Consisting of 3 different functions, it allows the Radeon to perform very competitively compared to competing designs with higher fillrates and bandwidth on paper.
The Radeon's Ark demo presents a science-fiction environment with heavy use of features such as multiple texture layers for image effects and detail.
R100-based GPUs have forward-looking programmable shading capability in their pipelines; however, the chips are not flexible enough to support the Microsoft Direct3D specification for Pixel Shader 1.1.
A forum post by an ATI engineer in 2001 clarified this: ...prior to the final release of DirectX 8.0, Microsoft decided that it was better to expose the RADEON's and GeForce{2}'s extended multitexture capabilities via the extensions to SetTextureStageState() instead of via the pixel shader interface.
Basically, we hardware manufacturers started using the word "shader" a lot once we were able to do per-pixel dot products (i.e. the RADEON / GF generation of chips).
With the final release of DirectX 8.0, the term "shader" has become more crystallized in that it is actually used in the interface that developers use to write their programs rather than just general "industry lingo."
Because of what I stated earlier, RADEON doesn't support either of the pixel shader versions in DirectX 8.0.
The fact that that registry key exists indicates that we did some experiments in the driver, not that we are half way done implementing pixel shaders on RADEON.
The R100 introduced HyperZ, an early culling technology (maybe inspired by the Tile Rendering present in St Microelectronics PowerVR chips) that became the way to go in graphic evolution and generation by generation rendering optimization, and can be considerend the first non tile rendering-based (and so DX7 compatible) card to use a Z-Buffer optimization.

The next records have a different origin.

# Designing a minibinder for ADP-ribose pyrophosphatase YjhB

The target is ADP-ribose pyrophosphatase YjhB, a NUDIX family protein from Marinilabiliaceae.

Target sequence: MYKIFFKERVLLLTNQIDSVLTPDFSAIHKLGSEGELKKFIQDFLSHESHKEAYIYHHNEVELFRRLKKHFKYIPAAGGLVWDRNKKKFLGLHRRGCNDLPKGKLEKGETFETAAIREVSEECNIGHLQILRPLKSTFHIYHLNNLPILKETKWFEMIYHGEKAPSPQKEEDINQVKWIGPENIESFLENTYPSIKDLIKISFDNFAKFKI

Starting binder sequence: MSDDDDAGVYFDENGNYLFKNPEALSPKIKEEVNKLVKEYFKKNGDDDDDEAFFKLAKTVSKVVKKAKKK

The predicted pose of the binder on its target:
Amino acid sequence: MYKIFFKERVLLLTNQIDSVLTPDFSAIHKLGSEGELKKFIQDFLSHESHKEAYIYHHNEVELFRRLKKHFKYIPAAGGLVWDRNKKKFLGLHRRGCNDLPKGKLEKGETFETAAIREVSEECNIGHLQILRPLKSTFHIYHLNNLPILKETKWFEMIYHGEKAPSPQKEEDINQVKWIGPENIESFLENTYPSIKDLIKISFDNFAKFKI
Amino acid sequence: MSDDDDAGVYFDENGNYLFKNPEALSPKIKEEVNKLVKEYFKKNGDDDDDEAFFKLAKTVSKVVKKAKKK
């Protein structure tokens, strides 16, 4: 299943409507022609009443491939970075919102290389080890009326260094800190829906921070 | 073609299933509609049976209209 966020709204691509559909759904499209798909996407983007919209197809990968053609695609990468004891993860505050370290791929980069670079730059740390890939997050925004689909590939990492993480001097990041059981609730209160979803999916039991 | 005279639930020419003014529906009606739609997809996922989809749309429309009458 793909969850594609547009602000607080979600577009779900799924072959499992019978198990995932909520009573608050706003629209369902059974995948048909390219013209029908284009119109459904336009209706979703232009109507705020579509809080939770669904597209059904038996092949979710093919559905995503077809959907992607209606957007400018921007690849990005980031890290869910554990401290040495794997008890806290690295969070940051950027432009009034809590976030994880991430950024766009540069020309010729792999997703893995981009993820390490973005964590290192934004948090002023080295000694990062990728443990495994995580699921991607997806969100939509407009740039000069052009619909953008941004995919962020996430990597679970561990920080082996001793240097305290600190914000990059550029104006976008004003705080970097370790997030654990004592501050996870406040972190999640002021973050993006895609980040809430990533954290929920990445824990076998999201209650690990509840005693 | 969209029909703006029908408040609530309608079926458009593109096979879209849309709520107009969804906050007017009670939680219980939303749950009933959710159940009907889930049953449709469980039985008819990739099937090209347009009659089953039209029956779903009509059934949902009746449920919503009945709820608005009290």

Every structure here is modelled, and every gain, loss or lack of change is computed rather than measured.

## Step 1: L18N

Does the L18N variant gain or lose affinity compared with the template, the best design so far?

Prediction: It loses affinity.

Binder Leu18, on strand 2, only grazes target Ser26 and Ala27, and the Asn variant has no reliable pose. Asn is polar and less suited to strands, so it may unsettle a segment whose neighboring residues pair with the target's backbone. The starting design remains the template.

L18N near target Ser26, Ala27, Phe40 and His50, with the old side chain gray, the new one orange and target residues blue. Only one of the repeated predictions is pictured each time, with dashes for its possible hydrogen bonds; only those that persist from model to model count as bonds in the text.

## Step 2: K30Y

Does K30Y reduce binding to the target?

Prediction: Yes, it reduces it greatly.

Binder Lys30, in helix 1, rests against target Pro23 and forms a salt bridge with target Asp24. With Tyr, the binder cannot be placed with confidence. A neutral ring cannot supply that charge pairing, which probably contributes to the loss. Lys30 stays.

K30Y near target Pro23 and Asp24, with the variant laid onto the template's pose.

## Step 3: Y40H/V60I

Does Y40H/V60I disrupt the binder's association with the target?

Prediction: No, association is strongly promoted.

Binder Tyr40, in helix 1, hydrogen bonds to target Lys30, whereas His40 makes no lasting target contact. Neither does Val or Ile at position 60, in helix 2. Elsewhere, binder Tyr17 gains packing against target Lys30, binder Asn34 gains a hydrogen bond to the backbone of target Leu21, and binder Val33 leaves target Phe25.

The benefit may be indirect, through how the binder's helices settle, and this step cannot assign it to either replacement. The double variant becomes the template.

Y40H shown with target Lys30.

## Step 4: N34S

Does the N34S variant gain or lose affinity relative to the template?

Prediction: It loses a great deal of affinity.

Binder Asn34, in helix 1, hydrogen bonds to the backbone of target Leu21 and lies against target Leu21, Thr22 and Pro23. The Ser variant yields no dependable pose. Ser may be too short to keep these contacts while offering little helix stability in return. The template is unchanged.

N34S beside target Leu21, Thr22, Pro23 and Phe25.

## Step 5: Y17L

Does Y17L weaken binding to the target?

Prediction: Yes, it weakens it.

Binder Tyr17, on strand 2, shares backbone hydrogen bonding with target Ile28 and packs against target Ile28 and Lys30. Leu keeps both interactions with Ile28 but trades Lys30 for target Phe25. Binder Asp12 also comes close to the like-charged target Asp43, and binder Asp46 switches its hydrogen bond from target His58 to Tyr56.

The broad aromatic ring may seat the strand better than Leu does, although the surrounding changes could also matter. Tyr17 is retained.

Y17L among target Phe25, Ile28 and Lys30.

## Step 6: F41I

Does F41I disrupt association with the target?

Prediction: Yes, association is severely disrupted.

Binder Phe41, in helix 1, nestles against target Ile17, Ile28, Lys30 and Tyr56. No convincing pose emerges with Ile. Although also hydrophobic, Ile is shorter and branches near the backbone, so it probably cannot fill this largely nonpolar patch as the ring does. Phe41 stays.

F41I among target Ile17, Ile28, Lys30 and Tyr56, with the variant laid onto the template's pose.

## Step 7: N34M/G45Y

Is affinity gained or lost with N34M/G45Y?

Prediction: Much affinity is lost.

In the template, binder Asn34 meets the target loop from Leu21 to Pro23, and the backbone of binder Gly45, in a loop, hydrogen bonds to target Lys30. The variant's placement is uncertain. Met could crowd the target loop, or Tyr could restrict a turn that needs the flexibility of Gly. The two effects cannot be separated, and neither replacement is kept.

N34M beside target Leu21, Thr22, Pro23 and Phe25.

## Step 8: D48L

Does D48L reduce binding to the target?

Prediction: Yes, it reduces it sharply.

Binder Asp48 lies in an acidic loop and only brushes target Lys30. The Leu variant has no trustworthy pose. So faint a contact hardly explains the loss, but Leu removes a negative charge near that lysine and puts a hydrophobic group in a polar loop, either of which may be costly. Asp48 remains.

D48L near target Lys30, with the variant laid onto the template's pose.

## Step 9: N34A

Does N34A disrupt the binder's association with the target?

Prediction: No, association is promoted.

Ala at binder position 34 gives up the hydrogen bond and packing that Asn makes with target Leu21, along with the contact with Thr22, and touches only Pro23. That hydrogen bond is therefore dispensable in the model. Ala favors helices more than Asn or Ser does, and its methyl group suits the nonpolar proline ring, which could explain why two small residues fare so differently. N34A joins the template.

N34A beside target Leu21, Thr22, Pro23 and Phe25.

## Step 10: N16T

A slower and short-lived Radeon SDR (with 32 MB SDRAM memory) was added in mid-2000 to compete with the GeForce2 MX.
The card runs at a lower 143 MHz clock rate for both RAM and GPU, and its Hyper Z functionality has been disabled.
The increased density and various tweaks to the architecture allowed the GPU to function at higher clock speeds.
Around the time that the Radeon 8500 and 7500 were announced, rival Nvidia released its GeForce 3 Ti500 and Ti200, the 8500 and Ti500 are direct competitors but the 7500 and Ti200 are not.